The radiator plate 20 according to this embodiment has a body 20 a, first radiating fins 20 b formed on the one side of the body 20 a (first surface) which is opposite to the surface facing the substrate 10 and second radiating fins 20 c formed on the other side of the body 20 a (second surface) which faces the substrate 10. FIG. 1 shows the status where the radiator plate 20 is attached to the substrate 10 on which the semiconductor element is mounted. The radiator plate 20 is formed in the same square planar shape as that of the substrate 10, and is attached to the substrate 10 so that the second radiating fins 20 c face the side of the substrate 10 on which the semiconductor element is loaded.
Pluralities of the first radiating fins 20 b are arranged in parallel with constant intervals over an entire area of a planar region of the body 20 a.
On the other hand, the second radiating fins 20 c are arranged at positions which does not interfere with the semiconductor element loaded in the substrate 10, and the second radiating fins are also arranged so that their longitudinal direction agree with that of the first radiating fins 20 b. In this embodiment, along both side edges of the body 20 a, four second radiating fins 20 c are formed, respectively. The region sandwiched by the second fins 20 c formed on both side edges of the body 20 a constitutes a region where the semiconductor element loaded on the substrate 10 is accommodated.

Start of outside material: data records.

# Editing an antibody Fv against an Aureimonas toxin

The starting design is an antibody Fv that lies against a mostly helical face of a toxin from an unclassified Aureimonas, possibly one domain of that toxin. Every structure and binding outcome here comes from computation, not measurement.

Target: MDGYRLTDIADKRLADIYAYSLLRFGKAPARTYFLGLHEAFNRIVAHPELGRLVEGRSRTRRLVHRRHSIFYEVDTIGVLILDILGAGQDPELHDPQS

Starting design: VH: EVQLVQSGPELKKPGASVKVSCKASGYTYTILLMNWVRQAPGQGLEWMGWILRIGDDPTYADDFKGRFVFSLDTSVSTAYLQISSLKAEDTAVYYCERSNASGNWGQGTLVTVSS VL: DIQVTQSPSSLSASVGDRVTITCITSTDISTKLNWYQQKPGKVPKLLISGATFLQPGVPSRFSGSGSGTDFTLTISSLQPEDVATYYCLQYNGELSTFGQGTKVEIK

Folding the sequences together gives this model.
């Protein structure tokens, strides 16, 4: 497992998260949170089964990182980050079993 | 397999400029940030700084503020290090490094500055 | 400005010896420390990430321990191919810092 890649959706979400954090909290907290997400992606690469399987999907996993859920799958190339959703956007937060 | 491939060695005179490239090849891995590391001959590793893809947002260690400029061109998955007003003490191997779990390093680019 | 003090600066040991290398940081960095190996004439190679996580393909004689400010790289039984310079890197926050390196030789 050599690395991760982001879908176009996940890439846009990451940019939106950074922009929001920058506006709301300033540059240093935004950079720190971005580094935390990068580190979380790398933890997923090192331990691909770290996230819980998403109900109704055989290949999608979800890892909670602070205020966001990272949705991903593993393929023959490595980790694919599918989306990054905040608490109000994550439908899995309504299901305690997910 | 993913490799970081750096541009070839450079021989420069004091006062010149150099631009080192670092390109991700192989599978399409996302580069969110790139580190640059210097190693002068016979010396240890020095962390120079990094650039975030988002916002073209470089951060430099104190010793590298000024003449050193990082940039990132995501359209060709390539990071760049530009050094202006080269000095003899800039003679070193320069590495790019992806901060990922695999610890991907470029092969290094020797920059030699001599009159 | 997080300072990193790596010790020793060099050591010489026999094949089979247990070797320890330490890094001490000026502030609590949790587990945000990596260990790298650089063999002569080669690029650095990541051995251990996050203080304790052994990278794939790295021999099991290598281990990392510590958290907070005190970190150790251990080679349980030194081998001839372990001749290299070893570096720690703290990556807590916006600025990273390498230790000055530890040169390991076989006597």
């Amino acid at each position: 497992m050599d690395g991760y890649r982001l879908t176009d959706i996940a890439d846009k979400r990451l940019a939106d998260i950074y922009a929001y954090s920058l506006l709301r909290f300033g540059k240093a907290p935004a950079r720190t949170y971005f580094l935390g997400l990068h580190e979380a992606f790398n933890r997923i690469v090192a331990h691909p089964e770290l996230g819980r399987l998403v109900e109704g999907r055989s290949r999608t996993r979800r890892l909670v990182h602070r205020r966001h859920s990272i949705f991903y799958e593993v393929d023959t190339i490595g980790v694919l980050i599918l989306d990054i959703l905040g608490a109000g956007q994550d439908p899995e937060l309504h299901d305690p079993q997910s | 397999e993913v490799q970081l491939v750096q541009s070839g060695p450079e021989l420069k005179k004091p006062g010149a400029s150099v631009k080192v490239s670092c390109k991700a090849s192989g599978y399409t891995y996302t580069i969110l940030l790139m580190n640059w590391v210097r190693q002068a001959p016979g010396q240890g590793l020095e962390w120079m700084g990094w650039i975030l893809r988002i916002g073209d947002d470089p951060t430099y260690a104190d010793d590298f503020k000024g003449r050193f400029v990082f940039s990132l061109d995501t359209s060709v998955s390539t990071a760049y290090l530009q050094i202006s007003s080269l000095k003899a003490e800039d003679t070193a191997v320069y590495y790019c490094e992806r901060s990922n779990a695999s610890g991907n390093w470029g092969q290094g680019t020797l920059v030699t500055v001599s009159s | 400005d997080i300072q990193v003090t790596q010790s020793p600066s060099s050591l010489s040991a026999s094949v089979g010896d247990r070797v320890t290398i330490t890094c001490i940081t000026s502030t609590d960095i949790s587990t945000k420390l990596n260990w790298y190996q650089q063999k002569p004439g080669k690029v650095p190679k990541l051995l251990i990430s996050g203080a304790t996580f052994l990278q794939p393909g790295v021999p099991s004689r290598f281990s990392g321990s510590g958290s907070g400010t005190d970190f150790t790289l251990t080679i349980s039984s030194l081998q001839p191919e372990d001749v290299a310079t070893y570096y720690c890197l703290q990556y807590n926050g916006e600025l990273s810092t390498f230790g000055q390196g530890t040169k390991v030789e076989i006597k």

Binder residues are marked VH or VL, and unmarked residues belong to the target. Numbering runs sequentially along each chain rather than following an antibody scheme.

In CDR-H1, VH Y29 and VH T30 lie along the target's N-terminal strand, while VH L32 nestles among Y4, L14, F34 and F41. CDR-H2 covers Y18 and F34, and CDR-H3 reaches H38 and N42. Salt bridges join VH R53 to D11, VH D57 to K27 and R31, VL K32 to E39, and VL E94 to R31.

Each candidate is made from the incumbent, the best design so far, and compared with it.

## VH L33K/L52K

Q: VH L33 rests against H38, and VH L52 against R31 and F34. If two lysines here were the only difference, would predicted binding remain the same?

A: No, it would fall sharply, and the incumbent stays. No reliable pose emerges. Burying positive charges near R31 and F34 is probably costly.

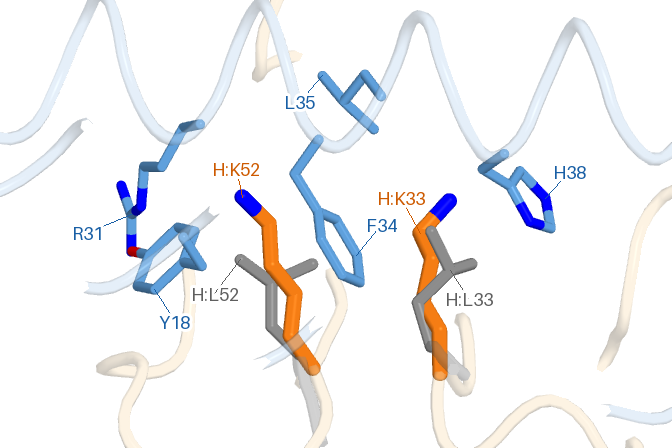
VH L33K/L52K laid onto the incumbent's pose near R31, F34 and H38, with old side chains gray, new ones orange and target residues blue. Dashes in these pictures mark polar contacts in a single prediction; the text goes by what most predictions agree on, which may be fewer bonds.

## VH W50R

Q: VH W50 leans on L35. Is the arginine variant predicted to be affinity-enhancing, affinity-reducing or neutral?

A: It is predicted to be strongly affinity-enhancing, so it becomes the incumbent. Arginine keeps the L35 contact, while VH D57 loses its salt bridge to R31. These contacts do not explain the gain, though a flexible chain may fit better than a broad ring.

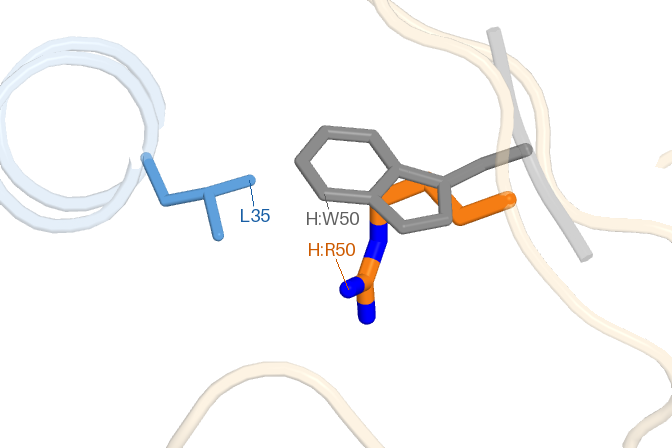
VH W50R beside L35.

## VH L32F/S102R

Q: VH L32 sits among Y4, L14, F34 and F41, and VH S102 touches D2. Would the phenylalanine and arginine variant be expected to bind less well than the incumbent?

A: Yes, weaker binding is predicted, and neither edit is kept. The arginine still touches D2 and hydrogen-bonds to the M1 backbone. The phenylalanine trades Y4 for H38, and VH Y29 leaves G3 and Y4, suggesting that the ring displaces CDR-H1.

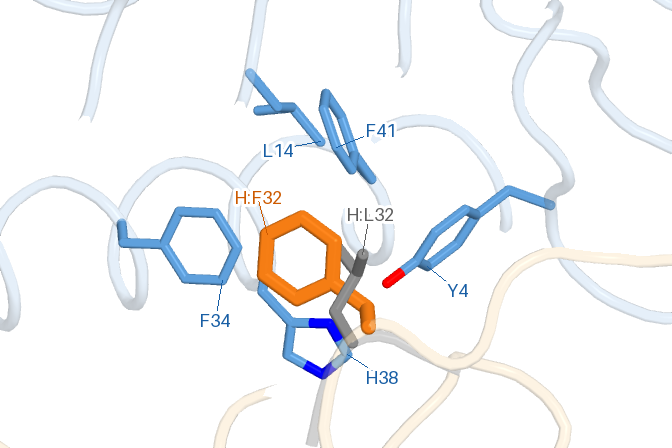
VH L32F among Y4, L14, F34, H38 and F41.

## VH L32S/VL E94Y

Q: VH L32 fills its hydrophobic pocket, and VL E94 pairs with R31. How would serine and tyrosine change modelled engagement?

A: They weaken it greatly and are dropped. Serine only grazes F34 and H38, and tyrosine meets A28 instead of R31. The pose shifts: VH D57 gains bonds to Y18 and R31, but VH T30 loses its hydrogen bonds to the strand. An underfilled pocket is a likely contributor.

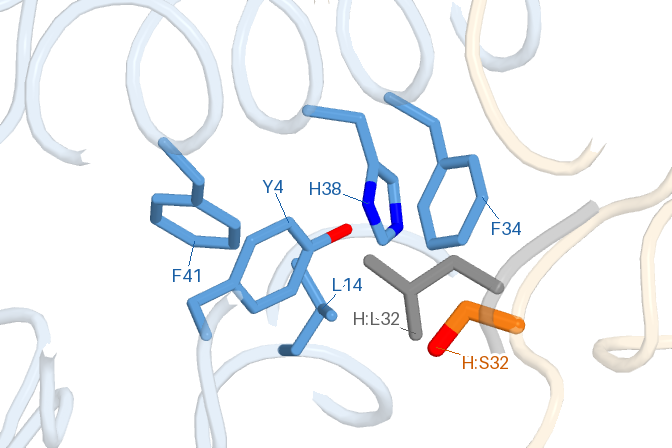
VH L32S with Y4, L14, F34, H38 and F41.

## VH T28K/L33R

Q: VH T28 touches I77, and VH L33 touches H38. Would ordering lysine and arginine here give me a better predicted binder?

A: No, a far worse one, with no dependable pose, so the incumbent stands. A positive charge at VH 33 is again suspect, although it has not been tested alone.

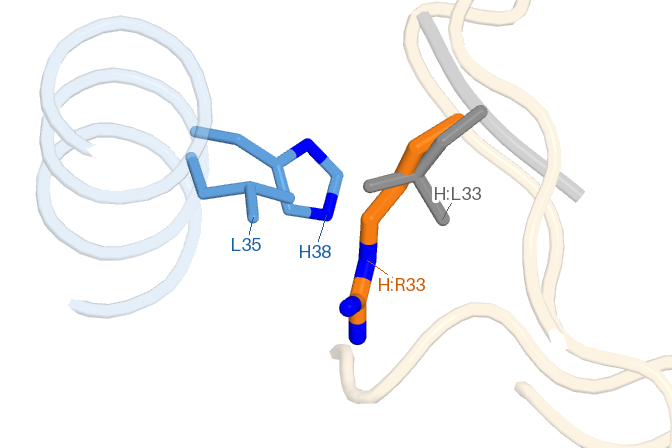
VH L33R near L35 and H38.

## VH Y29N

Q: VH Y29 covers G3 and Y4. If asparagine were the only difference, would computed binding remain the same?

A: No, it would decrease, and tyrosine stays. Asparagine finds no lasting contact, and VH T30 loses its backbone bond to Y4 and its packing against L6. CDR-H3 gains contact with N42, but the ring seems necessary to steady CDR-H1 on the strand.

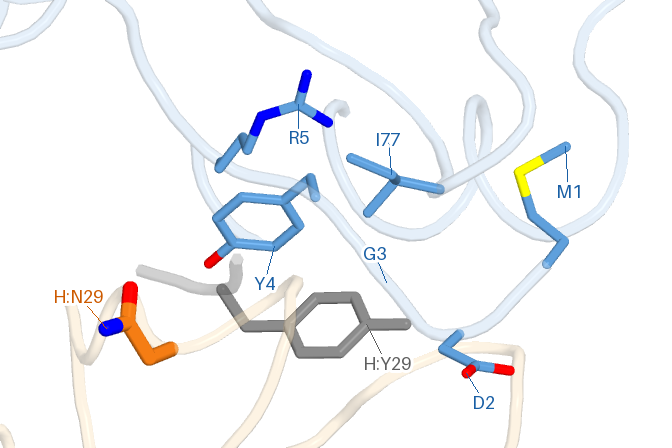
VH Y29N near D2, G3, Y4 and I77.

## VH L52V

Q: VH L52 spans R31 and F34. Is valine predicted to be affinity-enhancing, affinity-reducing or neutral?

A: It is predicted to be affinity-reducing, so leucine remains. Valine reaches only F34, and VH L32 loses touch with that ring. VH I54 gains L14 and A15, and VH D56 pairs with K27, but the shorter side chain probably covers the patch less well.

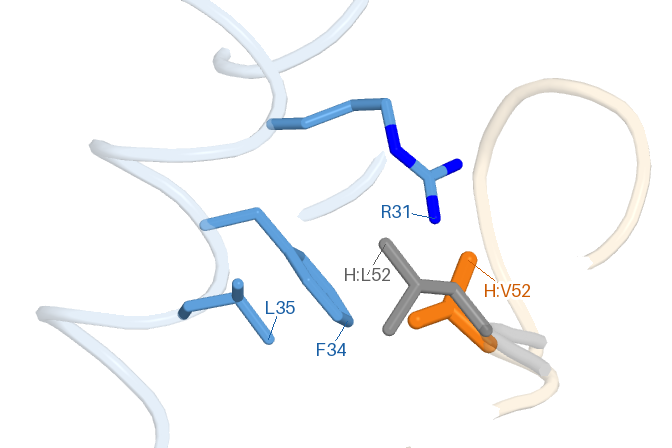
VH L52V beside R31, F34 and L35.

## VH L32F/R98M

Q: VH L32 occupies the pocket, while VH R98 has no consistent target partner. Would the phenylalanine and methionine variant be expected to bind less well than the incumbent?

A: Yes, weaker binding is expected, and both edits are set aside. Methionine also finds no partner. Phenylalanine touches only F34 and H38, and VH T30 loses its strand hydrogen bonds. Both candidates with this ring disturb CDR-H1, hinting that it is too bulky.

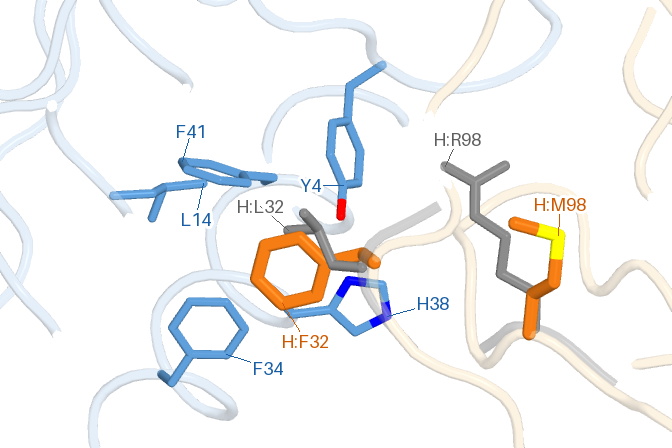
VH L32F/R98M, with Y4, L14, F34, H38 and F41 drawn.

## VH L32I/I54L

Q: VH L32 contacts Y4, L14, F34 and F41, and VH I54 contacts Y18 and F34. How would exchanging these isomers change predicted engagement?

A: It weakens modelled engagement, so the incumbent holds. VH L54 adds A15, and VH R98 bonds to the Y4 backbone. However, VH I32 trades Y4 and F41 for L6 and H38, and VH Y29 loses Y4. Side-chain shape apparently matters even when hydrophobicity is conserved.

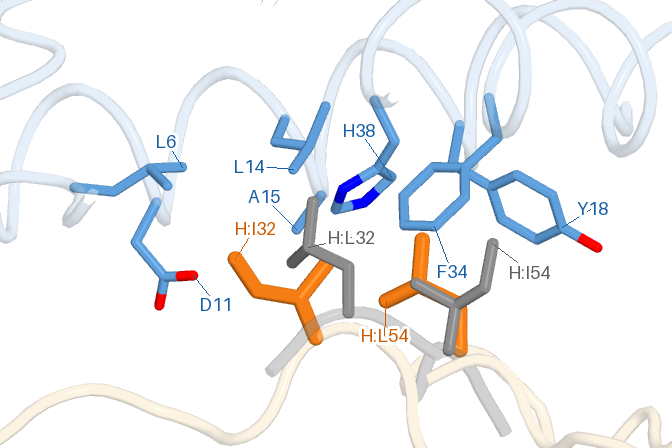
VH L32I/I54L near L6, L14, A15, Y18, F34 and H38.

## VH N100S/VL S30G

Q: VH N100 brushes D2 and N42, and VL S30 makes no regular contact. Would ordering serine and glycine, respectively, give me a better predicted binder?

FIG. 2 shows the status when the semiconductor device with the radiator plate 20 attached to the substrate is seen from its front direction. A semiconductor element 11 is mounted on an element mounting face of the substrate 10 by flip-chip connection. The radiator plate 20 is attached to the substrate 10 so that the back surface of the semiconductor element 11 abuts on a lower surface of the body 20 a. In order that the lower surface of the radiating plate 20 abuts on the back surface of the semiconductor element 11 when the radiator plate 20 is attached to the substrate 10, actually, the quantity of projection (projection height) of the second radiating fins 20 c from the body 20 a is made slightly lower than the projection height of the semiconductor element 11 from the element mounting surface of the substrate 10. Between the back surface of the semiconductor element 11 and the radiator plate 20, a heat conducting material 11 a having excellent thermal conductivity is disposed so that heat is effectively conducted from the semiconductor element 11 to the radiator plate 20.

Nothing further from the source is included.